Each line of the entries that mentions the string "Amino" needs to be reported.

(Collected data entries)

━━━

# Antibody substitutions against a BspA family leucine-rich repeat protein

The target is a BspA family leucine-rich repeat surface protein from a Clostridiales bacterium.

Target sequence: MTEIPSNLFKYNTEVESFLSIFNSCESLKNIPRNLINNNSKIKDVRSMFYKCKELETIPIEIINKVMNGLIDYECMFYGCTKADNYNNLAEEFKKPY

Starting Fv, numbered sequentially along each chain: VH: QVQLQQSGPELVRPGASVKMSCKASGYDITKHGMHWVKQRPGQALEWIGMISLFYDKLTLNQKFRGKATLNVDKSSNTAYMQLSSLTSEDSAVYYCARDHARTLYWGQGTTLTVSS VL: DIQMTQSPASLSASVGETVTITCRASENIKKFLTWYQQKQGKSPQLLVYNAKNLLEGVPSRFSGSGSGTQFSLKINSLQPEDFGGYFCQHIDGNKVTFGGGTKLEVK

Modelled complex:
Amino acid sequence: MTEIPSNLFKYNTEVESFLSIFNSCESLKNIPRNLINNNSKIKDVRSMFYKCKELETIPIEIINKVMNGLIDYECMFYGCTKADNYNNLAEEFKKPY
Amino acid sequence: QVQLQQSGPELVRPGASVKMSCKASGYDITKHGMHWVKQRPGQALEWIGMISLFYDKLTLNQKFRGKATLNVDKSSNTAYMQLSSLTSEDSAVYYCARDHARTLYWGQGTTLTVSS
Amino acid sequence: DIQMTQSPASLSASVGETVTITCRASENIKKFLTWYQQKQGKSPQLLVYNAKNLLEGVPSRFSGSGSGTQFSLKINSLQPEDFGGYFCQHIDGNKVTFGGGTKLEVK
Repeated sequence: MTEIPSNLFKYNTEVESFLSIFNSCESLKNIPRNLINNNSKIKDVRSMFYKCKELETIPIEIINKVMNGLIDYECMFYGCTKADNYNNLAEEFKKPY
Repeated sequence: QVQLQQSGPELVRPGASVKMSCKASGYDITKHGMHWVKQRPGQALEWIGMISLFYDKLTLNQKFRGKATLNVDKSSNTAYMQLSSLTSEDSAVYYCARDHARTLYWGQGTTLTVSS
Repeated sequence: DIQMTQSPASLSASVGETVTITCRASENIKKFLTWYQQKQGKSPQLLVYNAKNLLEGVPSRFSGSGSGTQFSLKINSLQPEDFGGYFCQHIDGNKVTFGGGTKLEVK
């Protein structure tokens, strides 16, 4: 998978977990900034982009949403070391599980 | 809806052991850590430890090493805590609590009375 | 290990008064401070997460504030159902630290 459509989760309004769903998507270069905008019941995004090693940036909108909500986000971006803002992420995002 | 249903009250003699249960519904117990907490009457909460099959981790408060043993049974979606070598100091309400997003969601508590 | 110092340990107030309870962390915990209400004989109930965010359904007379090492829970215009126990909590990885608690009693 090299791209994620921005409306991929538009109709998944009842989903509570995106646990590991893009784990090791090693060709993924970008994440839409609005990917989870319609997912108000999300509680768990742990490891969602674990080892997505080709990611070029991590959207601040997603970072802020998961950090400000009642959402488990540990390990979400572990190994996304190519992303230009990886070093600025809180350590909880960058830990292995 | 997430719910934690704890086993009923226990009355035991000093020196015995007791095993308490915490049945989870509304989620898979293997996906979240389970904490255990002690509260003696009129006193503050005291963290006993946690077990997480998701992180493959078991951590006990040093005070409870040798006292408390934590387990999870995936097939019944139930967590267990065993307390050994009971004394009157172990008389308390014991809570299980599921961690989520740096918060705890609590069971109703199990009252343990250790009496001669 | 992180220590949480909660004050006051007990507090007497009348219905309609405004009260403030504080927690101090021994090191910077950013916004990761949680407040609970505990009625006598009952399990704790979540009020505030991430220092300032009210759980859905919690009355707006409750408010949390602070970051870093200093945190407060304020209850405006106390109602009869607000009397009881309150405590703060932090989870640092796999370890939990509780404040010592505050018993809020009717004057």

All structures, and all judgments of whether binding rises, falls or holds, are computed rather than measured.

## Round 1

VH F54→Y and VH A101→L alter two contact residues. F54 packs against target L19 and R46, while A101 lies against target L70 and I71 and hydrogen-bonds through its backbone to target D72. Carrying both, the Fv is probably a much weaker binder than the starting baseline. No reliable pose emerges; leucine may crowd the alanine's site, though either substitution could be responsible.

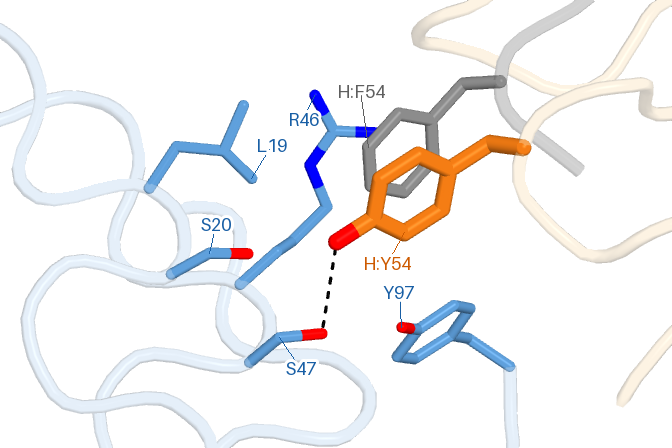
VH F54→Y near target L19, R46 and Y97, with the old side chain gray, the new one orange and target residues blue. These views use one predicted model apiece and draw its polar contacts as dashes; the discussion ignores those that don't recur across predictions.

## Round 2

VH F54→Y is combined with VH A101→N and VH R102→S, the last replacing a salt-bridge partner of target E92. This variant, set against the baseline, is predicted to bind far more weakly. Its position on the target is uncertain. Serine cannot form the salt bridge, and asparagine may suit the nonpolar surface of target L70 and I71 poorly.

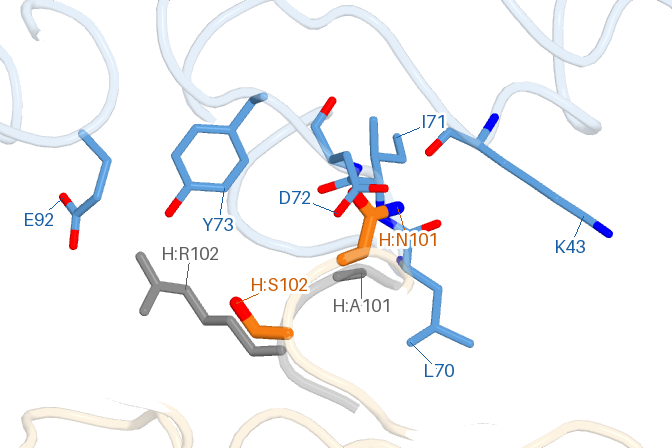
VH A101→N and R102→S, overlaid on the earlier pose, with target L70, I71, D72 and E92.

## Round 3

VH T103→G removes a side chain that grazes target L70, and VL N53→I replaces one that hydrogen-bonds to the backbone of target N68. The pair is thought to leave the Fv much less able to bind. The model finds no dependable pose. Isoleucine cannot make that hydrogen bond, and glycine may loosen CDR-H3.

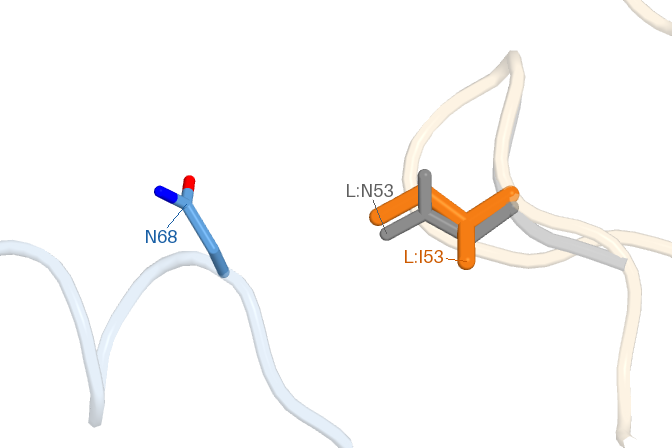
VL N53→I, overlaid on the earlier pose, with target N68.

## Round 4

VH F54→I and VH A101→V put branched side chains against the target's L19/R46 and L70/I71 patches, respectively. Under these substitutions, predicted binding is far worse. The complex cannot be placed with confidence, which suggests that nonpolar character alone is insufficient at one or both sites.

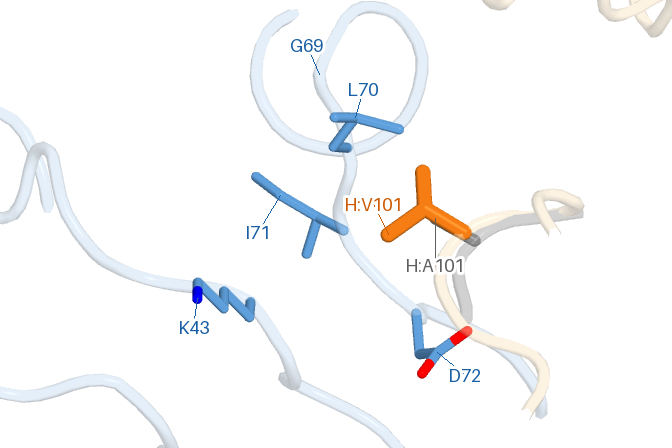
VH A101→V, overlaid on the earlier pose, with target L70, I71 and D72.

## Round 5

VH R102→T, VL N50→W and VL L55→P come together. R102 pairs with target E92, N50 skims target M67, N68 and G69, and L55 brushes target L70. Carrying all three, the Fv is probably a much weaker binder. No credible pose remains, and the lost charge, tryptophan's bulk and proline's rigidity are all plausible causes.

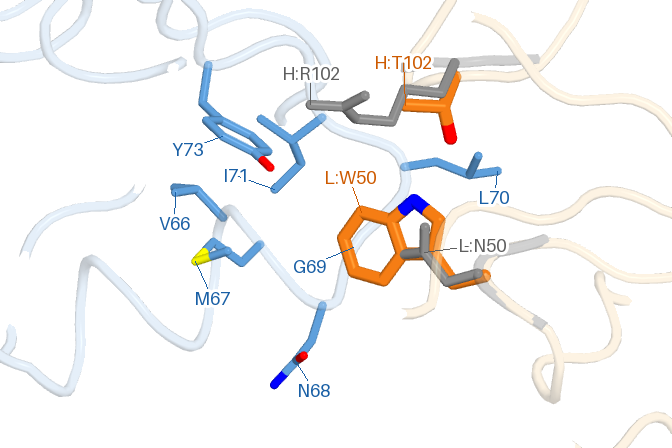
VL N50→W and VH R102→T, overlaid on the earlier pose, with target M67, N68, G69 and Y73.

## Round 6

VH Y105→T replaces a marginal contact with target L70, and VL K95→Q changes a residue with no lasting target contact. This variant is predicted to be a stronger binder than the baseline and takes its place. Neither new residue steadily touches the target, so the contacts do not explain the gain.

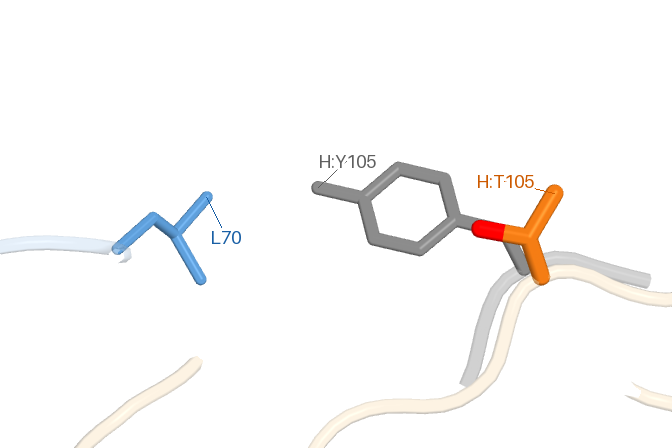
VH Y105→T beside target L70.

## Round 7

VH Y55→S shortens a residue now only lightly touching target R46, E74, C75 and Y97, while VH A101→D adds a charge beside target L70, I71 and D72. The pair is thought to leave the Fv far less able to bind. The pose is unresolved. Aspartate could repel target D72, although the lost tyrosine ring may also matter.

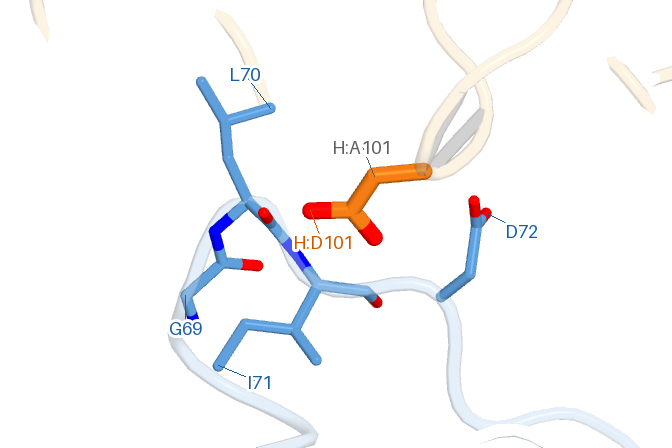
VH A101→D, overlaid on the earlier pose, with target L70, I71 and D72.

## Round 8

━━━

■ Answer for the task:
Amino acid sequence: MTEIPSNLFKYNTEVESFLSIFNSCESLKNIPRNLINNNSKIKDVRSMFYKCKELETIPIEIINKVMNGLIDYECMFYGCTKADNYNNLAEEFKKPY
Amino acid sequence: QVQLQQSGPELVRPGASVKMSCKASGYDITKHGMHWVKQRPGQALEWIGMISLFYDKLTLNQKFRGKATLNVDKSSNTAYMQLSSLTSEDSAVYYCARDHARTLYWGQGTTLTVSS
Amino acid sequence: DIQMTQSPASLSASVGETVTITCRASENIKKFLTWYQQKQGKSPQLLVYNAKNLLEGVPSRFSGSGSGTQFSLKINSLQPEDFGGYFCQHIDGNKVTFGGGTKLEVK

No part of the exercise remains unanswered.